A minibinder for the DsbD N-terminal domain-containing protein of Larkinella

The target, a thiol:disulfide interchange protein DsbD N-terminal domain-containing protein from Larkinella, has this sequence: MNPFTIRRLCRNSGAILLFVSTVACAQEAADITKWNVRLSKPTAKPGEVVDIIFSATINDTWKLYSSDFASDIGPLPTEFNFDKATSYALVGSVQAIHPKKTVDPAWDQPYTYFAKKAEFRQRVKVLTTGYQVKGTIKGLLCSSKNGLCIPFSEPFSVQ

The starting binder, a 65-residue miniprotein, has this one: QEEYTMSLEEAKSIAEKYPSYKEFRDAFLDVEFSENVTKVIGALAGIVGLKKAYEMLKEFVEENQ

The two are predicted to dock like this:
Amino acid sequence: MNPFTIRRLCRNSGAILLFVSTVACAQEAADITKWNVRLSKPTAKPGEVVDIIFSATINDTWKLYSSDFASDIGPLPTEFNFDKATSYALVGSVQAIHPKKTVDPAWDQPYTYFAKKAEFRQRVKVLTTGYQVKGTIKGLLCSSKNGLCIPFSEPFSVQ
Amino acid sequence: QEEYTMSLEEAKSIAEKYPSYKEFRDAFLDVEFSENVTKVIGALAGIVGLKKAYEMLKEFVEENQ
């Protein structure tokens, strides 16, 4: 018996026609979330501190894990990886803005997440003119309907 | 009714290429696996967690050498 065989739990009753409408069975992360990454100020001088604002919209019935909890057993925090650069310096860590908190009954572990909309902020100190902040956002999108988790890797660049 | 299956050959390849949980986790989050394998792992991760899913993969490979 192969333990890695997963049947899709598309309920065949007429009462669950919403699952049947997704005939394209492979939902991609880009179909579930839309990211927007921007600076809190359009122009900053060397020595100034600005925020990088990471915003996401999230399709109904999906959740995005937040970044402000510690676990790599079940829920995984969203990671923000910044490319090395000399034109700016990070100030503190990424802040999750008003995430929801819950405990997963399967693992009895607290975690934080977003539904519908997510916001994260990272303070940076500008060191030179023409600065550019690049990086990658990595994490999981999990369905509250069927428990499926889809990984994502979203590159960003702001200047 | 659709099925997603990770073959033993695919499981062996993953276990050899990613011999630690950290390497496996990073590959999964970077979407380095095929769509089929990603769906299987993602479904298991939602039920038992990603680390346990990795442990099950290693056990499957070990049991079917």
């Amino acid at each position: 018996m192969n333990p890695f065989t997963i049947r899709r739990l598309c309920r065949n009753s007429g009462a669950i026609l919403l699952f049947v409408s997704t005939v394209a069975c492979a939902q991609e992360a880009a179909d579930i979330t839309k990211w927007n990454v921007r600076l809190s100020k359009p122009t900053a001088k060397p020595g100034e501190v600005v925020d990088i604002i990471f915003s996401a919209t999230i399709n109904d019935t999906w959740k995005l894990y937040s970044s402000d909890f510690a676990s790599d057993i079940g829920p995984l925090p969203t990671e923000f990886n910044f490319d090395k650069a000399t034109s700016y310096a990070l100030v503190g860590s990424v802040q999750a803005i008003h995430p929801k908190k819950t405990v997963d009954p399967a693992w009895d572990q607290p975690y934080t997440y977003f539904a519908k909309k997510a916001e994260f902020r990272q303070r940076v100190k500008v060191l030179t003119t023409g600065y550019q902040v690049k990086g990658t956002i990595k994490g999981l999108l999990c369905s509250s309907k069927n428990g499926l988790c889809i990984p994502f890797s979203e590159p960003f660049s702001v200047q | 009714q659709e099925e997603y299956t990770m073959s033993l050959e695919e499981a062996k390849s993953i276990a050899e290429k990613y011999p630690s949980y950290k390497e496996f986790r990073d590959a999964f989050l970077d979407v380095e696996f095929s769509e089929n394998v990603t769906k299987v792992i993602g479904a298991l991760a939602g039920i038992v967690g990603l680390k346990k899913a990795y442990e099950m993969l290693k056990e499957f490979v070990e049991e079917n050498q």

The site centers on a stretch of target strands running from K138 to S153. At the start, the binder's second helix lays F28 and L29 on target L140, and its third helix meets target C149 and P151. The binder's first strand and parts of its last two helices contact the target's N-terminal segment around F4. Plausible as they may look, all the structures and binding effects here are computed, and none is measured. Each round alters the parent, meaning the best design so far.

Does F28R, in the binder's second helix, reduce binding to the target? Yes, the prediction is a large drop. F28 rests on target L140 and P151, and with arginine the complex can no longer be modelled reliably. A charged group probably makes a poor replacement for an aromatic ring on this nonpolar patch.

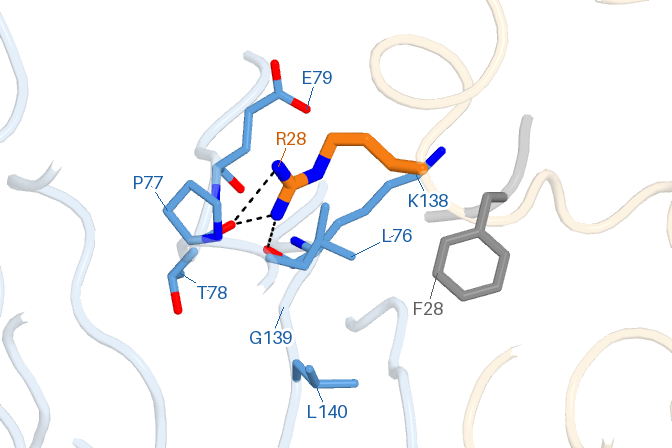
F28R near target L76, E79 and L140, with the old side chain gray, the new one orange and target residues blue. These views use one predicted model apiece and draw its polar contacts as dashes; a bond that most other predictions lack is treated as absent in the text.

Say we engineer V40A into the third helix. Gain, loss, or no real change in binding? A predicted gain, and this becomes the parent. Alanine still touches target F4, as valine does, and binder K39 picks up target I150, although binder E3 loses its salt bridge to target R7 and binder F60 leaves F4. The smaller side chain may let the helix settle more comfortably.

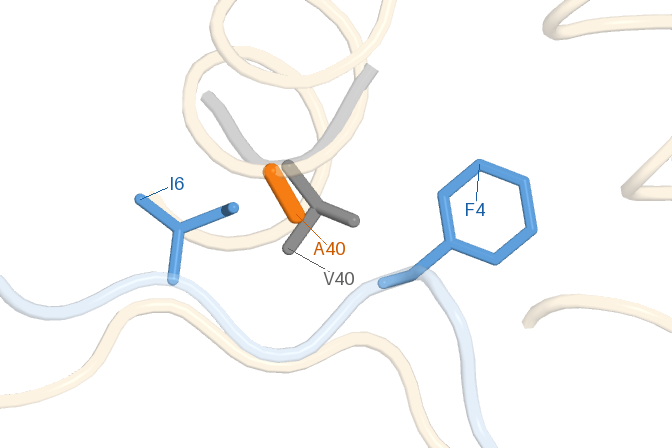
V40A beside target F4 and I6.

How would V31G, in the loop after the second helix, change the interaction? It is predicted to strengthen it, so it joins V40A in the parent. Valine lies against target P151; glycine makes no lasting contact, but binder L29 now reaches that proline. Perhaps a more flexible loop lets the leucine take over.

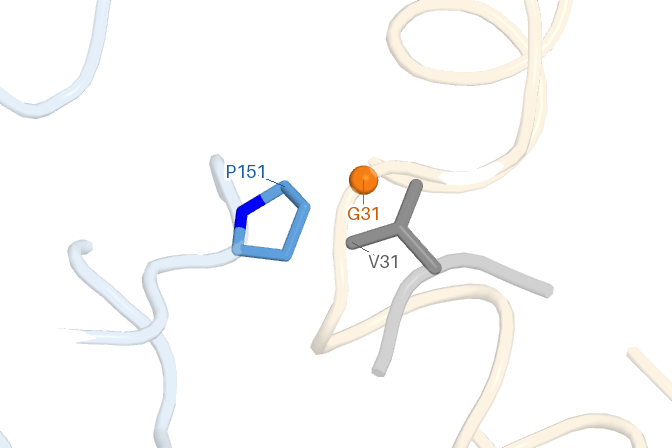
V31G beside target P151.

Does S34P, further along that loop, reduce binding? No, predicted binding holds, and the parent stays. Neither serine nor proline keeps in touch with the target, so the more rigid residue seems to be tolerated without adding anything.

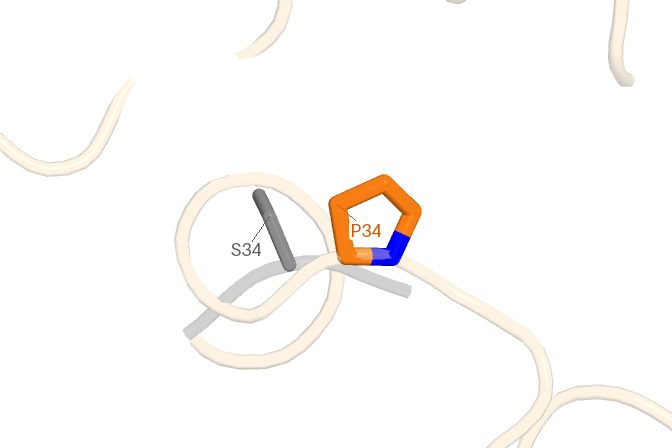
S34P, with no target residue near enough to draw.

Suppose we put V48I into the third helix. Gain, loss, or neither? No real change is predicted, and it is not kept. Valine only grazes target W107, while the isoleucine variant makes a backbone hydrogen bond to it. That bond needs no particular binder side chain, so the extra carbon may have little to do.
####
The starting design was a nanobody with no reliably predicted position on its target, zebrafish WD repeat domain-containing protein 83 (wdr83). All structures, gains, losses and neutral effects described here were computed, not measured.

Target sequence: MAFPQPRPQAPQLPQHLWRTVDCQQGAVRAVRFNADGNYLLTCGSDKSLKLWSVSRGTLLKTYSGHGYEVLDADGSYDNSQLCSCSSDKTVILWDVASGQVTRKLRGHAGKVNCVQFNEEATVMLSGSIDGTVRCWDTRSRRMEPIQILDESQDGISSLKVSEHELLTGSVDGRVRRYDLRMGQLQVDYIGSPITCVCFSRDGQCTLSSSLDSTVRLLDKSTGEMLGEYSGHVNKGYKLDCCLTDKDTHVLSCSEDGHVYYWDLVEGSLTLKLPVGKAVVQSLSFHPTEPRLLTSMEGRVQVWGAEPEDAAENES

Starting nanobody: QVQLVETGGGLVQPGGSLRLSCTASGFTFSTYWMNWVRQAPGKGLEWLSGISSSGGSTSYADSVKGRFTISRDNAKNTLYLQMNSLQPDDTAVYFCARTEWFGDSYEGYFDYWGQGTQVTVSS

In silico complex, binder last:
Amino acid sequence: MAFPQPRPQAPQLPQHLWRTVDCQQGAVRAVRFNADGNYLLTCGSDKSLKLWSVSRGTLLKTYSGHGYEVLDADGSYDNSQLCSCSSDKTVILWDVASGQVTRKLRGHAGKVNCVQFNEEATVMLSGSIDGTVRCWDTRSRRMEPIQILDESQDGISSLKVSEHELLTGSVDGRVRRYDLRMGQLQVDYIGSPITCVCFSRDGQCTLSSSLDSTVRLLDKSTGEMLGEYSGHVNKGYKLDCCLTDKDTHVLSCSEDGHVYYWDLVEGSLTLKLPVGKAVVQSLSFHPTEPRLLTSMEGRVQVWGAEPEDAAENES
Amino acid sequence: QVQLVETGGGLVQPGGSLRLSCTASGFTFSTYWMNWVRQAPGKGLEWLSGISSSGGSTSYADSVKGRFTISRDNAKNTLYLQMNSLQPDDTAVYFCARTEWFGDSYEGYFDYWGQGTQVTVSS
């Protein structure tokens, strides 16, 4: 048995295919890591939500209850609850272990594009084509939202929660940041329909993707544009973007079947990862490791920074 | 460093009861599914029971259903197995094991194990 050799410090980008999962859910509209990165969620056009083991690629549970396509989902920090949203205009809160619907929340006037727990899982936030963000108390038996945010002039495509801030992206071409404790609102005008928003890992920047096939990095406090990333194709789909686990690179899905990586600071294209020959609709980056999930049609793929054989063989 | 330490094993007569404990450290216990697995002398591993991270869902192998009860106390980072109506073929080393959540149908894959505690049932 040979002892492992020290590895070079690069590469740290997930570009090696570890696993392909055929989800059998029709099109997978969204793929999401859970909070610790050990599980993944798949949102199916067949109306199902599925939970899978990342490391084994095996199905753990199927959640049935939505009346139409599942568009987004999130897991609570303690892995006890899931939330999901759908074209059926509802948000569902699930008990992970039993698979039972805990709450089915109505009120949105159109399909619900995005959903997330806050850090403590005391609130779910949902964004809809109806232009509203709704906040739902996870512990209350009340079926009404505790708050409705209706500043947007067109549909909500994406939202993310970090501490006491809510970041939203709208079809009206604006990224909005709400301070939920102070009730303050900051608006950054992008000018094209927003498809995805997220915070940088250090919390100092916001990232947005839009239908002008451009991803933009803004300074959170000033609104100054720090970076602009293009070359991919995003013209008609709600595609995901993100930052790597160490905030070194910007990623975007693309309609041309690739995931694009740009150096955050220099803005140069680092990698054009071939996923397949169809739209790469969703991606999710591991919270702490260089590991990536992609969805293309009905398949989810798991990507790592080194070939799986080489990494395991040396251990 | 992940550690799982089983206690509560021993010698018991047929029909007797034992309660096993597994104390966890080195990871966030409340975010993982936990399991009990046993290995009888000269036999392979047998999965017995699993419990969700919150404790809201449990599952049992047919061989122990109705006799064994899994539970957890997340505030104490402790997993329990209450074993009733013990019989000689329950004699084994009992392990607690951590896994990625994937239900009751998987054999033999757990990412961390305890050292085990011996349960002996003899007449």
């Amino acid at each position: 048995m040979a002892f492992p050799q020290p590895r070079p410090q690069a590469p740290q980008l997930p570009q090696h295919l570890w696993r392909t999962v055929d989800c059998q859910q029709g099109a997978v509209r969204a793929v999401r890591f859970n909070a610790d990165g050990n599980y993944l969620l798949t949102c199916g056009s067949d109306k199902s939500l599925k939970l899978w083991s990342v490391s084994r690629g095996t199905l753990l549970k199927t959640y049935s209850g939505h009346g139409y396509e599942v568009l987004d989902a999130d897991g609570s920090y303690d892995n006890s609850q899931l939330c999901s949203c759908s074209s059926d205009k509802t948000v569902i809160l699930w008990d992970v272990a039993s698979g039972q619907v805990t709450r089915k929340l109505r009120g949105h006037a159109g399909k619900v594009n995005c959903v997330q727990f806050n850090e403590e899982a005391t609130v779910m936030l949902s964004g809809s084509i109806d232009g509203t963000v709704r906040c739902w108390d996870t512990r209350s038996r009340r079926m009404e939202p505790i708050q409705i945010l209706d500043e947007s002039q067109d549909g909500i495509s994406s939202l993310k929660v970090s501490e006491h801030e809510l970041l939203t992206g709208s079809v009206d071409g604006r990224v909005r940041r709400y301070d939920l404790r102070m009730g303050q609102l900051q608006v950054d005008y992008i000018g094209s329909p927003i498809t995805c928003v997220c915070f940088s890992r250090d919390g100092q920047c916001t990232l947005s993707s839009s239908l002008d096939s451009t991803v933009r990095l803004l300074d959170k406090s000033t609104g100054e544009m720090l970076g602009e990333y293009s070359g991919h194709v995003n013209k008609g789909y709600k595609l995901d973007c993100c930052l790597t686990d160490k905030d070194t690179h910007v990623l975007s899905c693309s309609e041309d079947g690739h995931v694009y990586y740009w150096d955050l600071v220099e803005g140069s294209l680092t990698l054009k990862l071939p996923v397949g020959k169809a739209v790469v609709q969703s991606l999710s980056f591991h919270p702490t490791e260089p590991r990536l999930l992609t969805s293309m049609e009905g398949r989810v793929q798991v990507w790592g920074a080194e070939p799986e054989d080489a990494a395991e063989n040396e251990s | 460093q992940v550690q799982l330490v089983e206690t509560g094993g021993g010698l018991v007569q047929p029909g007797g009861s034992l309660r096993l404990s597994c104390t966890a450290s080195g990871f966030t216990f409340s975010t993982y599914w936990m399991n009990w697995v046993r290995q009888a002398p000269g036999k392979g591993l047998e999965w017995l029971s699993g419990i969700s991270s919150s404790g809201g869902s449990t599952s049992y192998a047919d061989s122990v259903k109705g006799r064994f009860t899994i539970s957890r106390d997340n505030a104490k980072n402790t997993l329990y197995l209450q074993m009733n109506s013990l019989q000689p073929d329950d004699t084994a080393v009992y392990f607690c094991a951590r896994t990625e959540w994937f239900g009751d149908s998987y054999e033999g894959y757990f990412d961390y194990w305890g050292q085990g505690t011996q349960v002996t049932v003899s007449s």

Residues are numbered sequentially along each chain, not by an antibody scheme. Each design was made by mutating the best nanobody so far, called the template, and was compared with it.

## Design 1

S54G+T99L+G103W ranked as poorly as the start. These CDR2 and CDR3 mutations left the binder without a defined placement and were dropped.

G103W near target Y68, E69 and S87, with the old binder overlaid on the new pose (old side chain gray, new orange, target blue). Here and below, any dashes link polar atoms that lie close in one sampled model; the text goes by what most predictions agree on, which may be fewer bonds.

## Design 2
####
Among the lines of the entries above, count those containing the string "DsbD". Write the number alone.

(Solution to the problem) 2